THE DATA ->
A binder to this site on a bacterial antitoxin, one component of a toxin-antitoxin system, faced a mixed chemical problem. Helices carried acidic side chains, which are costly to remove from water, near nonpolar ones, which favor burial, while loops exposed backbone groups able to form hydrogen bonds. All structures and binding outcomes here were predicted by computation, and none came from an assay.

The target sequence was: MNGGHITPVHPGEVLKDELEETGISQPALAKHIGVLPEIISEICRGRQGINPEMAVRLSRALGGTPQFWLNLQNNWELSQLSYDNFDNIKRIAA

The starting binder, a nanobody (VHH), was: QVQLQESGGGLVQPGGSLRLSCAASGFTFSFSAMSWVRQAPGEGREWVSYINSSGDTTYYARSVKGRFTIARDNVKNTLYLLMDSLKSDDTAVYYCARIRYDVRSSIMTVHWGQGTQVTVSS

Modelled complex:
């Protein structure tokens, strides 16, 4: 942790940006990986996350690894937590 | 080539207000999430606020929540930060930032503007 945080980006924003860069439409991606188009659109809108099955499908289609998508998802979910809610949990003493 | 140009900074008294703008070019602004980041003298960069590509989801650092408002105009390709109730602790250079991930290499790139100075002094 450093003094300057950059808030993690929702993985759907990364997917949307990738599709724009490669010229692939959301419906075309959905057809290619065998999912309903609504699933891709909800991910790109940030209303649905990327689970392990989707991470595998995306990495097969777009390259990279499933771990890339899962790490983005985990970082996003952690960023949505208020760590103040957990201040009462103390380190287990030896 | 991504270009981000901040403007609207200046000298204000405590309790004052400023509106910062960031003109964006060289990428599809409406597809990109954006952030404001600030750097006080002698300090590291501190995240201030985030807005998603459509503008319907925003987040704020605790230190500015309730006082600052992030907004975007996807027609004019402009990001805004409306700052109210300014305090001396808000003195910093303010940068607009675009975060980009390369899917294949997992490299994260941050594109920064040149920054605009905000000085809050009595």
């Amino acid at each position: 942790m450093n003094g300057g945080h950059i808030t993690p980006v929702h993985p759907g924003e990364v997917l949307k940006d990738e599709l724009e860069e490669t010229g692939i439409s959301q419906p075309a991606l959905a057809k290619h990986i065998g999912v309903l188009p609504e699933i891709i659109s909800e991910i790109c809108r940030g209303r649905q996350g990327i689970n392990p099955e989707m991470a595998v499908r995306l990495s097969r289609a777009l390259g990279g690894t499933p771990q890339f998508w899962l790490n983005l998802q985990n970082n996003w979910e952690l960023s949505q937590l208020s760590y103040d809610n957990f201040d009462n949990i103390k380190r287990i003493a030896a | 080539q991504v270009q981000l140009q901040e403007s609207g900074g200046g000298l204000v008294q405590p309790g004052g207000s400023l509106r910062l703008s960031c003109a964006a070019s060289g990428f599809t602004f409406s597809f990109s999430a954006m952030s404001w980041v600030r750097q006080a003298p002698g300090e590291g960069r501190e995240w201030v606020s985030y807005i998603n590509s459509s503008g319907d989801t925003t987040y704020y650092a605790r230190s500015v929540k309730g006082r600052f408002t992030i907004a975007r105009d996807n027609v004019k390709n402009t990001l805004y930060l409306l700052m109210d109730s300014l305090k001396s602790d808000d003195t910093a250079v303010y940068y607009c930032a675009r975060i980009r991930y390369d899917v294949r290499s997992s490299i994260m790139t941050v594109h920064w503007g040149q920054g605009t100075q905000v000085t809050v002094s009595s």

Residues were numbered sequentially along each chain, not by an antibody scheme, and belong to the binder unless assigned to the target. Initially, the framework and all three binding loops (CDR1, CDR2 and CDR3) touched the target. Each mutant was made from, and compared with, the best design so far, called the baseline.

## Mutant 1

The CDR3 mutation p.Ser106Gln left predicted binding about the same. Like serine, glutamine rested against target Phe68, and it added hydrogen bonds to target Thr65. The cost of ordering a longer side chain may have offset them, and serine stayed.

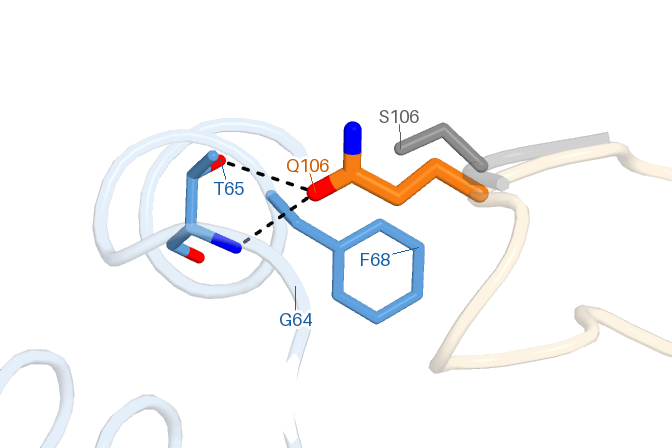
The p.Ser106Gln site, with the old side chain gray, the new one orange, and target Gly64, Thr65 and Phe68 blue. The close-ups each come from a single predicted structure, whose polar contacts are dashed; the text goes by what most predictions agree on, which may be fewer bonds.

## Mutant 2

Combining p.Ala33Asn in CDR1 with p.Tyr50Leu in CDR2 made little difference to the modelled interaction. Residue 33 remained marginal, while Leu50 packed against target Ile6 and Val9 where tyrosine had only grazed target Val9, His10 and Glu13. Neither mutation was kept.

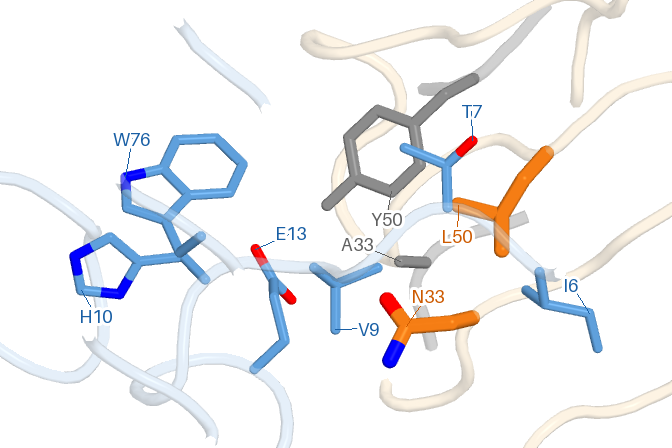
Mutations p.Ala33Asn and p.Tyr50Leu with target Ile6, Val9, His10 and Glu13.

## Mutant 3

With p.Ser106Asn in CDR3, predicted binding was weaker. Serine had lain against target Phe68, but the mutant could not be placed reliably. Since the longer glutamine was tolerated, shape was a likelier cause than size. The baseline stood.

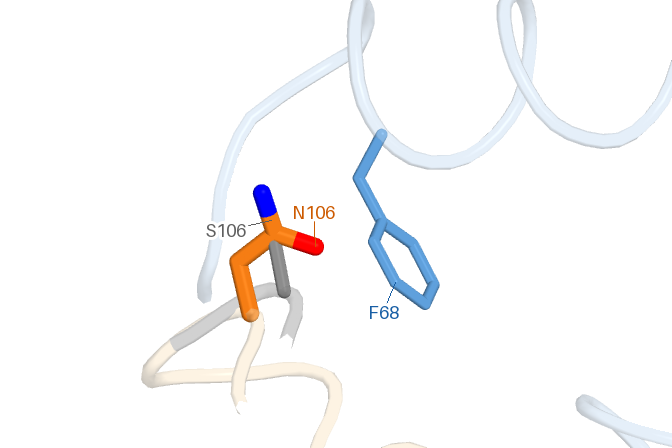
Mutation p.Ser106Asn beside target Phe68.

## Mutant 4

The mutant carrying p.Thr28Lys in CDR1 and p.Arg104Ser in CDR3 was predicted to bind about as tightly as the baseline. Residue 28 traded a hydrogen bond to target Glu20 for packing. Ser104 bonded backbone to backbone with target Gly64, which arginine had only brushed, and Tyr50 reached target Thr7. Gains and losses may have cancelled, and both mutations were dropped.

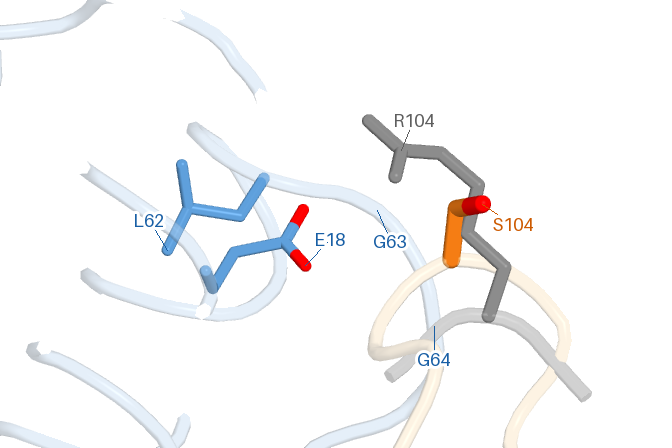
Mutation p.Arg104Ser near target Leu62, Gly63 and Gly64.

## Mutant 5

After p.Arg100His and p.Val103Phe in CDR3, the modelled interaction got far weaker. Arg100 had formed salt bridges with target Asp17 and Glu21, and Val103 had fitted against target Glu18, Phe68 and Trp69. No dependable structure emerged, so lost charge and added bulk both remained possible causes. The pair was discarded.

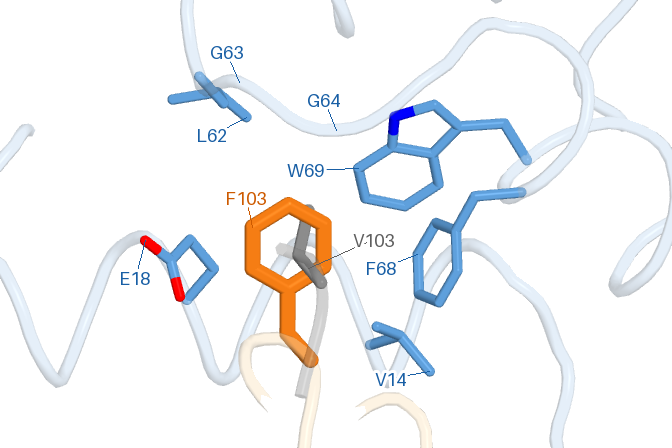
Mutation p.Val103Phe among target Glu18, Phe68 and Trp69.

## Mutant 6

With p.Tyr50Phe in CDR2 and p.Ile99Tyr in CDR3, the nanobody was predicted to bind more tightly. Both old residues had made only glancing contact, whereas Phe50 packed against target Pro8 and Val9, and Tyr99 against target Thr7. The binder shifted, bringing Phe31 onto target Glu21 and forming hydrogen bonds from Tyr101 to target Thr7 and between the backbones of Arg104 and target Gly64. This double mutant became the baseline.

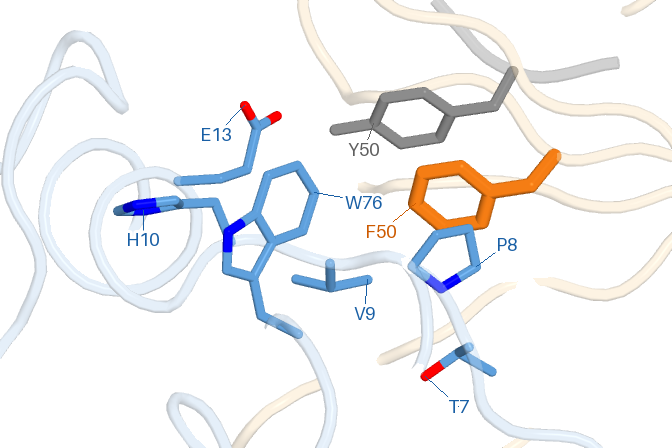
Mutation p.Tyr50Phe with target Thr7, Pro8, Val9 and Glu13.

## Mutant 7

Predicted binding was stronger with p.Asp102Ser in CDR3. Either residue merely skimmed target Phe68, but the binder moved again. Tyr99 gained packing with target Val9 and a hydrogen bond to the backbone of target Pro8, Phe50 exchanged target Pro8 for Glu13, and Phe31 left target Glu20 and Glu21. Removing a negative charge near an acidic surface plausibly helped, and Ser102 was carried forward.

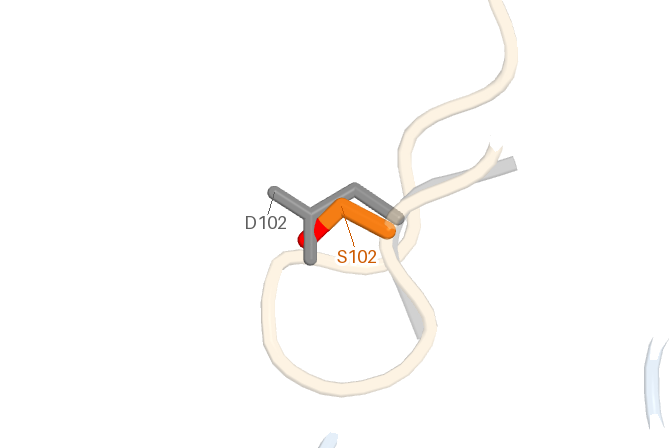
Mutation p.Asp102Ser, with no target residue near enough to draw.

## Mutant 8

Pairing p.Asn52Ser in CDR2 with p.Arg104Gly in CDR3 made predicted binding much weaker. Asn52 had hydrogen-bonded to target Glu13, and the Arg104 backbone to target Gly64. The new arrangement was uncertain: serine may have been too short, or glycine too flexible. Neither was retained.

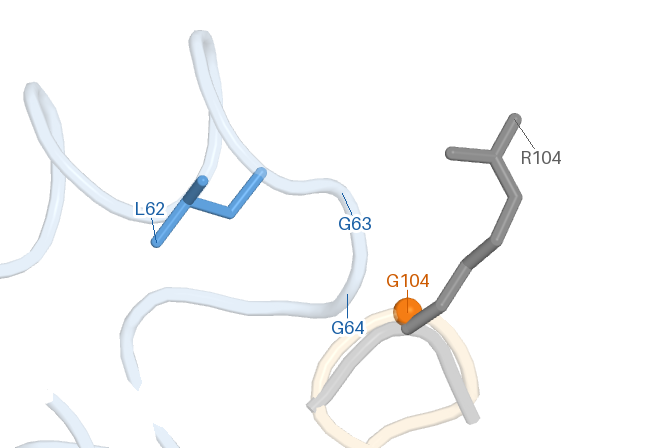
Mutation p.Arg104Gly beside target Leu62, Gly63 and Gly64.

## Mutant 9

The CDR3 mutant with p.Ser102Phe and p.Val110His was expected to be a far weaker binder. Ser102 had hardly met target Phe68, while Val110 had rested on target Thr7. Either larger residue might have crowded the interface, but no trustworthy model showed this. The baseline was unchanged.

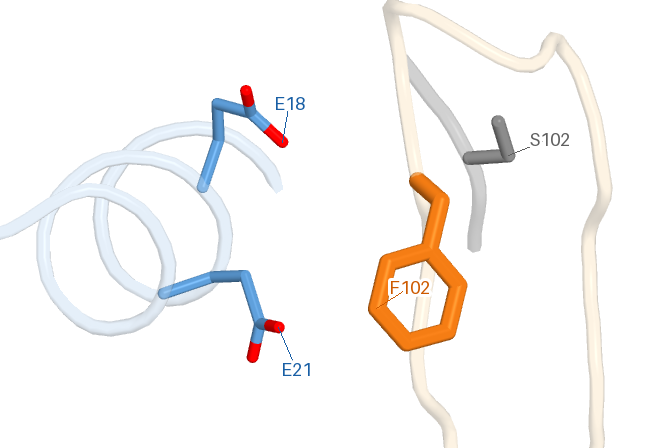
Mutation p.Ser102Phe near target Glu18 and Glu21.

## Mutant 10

TRY IT -> Count the lines of the data that hold the word "beside". Report the count and nothing more.

WRITTEN ANSWER -> 2